OKAY WHAT AM I SERIOUSLY DOING ITS GONNA BE 1030 BEFORE I KNOW IT. SHALL OFF COMP NOW. KTHNXBAI.

Saturday, October 1, 2011

Kiss the rain

You know when in dramas you see that people shiver from the rain outdoors? It somehow seemed kinda fake to me. I mean like, the rain got so cold meh? -.- But yesterday morning while going to school I got caught in a super heavy rain. And the rain is not cold. ITS THE DAMN WIND THAT WAS SUPER FREAKING COLD. Gushes and gushed of wind not stopping. Even when I was waiting at the bus stop, I was still wet. Cause the stupid wind blew the rain at me. And my whole skirt was wet -.- I was like shivering and my teeth was chattering while waiting for Diana darling to bring me umbrella. No joke and I'm not exaggerating. It was colddddddddddddd. x.x

And this morning I heard brother playing kiss the rain. And it never fails to soften my heart early in the morning. Number one, I was referring to the song, not my brother's play. He's not there yet LOL. Number two, I'm always very moody on a saturday morning when I've just woken up cause I don't have enough sleep. Number three, okay there's no number three.

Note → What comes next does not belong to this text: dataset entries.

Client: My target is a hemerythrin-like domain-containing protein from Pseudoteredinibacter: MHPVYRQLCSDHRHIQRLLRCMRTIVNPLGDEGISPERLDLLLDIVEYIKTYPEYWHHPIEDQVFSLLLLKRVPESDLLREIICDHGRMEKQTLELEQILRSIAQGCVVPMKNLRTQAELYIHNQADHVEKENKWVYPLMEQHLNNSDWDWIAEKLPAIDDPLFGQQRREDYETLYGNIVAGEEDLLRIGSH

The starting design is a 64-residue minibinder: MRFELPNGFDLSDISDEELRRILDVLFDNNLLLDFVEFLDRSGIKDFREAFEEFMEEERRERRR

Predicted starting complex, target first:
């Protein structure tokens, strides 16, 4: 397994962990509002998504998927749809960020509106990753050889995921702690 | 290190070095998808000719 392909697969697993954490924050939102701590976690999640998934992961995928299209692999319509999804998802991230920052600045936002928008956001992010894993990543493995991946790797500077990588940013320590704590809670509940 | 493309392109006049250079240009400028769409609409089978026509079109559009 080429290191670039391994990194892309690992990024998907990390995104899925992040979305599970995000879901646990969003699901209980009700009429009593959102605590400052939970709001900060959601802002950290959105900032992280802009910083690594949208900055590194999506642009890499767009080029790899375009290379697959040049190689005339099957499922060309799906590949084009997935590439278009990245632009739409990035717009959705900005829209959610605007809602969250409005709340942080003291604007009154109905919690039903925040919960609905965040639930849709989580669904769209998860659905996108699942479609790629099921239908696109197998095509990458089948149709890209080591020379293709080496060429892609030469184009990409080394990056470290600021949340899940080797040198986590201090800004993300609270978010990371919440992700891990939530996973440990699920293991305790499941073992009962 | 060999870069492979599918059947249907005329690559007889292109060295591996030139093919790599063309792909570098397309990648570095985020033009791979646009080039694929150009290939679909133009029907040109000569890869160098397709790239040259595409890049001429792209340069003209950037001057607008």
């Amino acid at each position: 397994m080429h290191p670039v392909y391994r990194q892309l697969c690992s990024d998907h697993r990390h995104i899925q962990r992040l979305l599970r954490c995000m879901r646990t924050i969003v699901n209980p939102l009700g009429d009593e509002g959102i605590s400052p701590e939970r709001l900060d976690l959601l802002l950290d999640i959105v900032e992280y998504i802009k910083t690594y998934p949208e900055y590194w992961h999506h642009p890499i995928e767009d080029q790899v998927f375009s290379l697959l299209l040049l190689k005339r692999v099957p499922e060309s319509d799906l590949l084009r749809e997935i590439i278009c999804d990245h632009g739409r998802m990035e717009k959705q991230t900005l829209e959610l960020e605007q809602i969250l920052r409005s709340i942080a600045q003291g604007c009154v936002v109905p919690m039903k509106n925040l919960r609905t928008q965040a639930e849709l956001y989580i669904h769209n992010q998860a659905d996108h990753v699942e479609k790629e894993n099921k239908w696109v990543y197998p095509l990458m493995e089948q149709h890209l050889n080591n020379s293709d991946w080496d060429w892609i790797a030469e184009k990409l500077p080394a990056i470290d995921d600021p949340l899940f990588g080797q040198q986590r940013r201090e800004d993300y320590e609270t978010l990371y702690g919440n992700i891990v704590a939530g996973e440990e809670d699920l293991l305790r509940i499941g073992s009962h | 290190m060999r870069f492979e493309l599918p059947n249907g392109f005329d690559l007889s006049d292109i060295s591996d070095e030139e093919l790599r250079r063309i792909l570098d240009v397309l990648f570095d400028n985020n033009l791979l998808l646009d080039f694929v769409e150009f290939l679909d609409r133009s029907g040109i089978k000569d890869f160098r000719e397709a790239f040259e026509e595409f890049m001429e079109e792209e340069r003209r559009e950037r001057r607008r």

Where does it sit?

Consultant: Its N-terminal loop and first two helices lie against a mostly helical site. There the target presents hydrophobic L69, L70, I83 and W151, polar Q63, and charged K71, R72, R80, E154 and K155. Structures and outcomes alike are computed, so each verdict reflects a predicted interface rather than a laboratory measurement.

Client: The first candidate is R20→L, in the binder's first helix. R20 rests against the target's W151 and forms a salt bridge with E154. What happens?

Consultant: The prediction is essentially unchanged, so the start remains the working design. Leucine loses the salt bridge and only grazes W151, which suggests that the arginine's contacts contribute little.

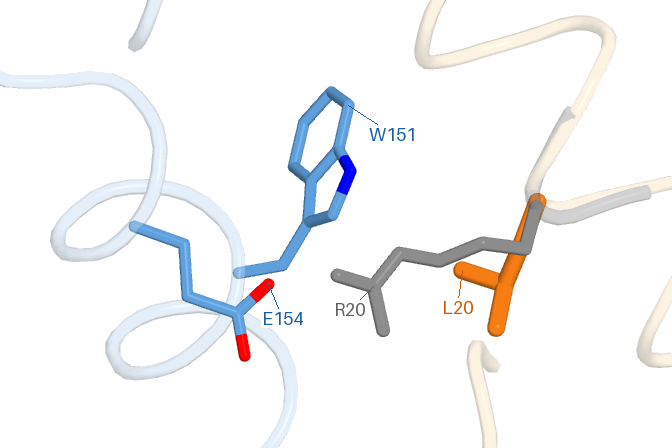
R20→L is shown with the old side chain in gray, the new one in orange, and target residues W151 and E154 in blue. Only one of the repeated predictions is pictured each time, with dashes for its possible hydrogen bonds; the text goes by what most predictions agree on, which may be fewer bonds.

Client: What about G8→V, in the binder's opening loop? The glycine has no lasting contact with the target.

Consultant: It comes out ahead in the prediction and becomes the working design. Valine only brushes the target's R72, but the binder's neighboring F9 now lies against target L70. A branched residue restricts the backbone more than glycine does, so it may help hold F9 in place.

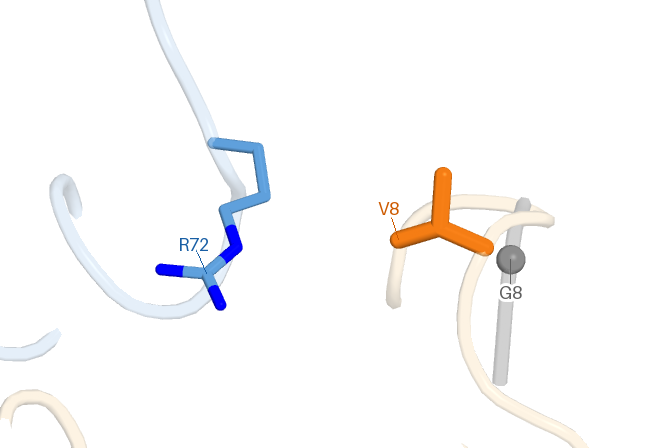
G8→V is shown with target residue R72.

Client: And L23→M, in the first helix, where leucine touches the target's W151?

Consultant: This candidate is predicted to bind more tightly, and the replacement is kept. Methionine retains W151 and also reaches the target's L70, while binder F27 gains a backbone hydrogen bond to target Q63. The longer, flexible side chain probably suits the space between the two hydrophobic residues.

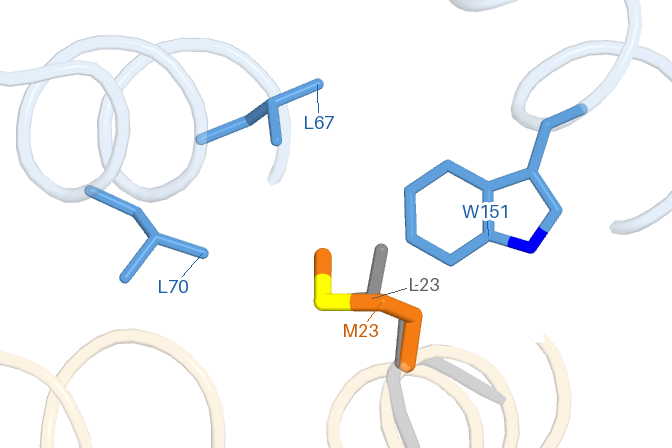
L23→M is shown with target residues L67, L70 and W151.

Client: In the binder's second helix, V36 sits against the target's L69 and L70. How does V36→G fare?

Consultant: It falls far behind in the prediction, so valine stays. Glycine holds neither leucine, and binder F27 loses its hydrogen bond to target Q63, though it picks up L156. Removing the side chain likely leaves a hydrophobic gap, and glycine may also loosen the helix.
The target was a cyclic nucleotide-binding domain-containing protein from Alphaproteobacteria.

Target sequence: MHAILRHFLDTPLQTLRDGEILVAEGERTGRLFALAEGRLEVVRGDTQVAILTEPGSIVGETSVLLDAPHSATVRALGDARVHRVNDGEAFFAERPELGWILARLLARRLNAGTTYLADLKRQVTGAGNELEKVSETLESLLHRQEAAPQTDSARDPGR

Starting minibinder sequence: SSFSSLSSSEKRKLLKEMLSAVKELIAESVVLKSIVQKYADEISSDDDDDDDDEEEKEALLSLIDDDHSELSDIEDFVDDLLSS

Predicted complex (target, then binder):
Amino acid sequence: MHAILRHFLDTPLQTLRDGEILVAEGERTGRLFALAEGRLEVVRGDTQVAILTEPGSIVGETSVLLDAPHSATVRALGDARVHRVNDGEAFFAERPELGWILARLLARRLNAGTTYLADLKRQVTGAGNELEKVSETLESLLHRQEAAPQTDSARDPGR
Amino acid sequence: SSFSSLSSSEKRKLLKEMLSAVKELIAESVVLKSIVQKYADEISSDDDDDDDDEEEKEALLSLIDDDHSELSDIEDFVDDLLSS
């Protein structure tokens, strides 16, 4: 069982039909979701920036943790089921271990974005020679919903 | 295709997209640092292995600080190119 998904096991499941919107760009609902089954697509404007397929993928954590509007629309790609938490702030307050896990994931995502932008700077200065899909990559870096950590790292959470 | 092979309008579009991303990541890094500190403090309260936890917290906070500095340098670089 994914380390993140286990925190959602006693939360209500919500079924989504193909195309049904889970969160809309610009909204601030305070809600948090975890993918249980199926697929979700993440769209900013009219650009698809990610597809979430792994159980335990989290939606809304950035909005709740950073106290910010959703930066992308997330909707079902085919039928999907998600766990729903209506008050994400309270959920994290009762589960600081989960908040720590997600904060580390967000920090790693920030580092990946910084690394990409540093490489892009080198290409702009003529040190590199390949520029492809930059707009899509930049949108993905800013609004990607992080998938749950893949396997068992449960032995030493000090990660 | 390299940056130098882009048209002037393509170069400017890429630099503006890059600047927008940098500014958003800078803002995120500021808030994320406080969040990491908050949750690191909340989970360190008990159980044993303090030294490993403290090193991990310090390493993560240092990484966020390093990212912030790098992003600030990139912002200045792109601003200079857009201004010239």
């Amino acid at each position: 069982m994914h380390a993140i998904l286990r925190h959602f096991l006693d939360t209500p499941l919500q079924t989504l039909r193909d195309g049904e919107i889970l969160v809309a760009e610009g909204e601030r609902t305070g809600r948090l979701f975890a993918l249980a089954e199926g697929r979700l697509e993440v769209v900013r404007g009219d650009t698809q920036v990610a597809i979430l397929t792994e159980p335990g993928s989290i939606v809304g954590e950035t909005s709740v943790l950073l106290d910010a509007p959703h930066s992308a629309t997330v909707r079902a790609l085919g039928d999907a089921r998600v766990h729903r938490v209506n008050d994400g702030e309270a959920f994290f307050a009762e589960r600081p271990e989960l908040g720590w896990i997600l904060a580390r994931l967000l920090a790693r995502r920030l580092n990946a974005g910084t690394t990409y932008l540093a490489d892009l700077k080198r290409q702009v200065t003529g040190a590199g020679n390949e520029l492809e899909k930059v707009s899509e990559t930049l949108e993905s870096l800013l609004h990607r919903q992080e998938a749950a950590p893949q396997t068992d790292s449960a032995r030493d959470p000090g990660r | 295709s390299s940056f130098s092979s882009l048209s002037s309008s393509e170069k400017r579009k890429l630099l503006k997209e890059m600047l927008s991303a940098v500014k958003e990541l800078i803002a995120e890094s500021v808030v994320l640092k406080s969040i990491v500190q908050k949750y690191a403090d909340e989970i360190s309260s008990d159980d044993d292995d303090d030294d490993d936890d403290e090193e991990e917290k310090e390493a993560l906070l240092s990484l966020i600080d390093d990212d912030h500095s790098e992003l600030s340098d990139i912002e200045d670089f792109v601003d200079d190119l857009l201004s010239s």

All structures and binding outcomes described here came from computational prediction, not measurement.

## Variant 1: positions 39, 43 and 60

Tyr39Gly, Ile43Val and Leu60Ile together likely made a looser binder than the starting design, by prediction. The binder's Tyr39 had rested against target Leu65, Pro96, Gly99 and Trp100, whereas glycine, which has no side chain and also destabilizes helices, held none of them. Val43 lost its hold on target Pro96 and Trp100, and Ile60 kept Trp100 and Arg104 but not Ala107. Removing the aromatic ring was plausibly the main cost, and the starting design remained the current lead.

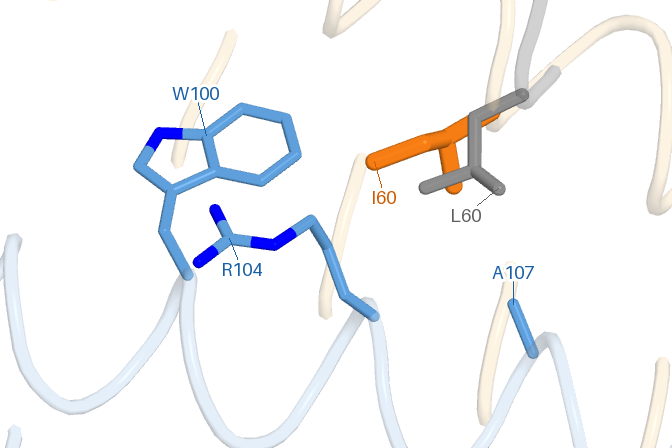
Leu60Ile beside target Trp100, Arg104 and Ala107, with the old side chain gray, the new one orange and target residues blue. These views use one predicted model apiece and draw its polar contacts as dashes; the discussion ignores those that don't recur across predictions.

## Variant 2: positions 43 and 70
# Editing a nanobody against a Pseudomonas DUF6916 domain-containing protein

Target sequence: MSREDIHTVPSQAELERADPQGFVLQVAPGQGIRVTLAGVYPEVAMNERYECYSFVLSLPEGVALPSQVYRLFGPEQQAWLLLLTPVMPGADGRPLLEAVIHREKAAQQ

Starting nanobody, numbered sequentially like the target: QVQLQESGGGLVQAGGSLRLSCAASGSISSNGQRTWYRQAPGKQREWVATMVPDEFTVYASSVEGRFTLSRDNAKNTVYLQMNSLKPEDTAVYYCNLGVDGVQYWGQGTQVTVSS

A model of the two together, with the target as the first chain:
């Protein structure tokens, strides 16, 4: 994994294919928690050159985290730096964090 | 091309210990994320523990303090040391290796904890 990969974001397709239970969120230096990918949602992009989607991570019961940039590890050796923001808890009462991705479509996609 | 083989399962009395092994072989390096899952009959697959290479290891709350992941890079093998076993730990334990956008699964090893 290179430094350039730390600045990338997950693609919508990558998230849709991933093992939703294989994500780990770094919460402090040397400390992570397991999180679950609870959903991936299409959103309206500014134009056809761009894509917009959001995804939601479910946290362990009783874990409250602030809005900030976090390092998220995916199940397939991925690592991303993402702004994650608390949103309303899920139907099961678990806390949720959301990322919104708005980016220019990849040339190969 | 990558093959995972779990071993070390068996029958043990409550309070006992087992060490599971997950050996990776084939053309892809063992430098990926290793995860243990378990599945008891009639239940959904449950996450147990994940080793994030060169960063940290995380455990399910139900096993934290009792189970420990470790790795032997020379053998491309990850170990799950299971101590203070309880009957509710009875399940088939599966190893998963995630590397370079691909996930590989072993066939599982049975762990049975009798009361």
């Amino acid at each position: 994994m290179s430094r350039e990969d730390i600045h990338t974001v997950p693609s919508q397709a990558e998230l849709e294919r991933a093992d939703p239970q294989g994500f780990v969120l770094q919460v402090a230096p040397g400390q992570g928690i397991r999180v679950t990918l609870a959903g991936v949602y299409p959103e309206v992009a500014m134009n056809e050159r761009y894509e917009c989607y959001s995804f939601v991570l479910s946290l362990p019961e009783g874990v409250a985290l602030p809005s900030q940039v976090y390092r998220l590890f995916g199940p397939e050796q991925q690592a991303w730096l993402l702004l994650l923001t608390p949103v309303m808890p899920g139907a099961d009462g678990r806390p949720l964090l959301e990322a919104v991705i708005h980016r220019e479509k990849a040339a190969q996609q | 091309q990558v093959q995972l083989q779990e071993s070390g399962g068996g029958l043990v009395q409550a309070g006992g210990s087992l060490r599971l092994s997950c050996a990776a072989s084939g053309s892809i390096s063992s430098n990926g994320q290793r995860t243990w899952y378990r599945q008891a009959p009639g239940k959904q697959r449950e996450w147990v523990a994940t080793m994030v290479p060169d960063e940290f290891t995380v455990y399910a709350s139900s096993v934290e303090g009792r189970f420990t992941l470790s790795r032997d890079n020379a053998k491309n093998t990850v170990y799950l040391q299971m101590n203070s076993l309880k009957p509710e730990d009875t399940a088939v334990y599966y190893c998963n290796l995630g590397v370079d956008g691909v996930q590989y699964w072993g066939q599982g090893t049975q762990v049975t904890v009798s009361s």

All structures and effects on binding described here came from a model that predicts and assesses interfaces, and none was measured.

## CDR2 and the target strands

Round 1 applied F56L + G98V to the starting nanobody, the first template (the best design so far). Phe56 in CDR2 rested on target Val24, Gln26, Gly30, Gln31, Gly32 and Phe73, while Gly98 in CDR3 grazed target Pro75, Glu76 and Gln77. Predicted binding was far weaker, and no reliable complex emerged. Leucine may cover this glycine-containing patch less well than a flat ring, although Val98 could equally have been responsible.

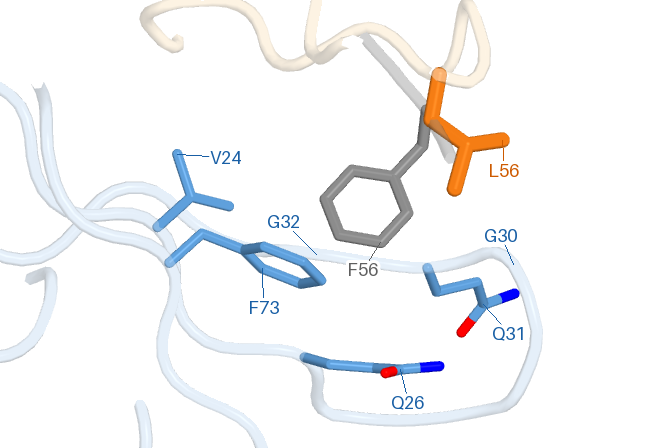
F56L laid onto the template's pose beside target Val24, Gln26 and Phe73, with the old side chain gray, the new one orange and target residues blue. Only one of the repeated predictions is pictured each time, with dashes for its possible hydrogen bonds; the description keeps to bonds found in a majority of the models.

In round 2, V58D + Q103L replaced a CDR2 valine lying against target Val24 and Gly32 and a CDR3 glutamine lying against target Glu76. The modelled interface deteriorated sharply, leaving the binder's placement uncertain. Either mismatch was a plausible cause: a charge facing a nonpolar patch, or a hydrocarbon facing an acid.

I really hate Saturdays. Okay maybe hate is a little too harsh to word to express my discontentment with every Saturdays, but it still doesn't stop me from disliking it. Its bad enough. I have two tuitions on Saturdays and it's not that I dislike my tutors. I love them. Their good at teaching. I just hate the pre-tuition feeling I have before every single tuition starts. I get that sian...-tuition-again feeling. But tuition always end up productive and I feel super good after tuition anyway. But my main point is I have a very strong pre-tuition sianness feeling. Makes me feel totally depressed.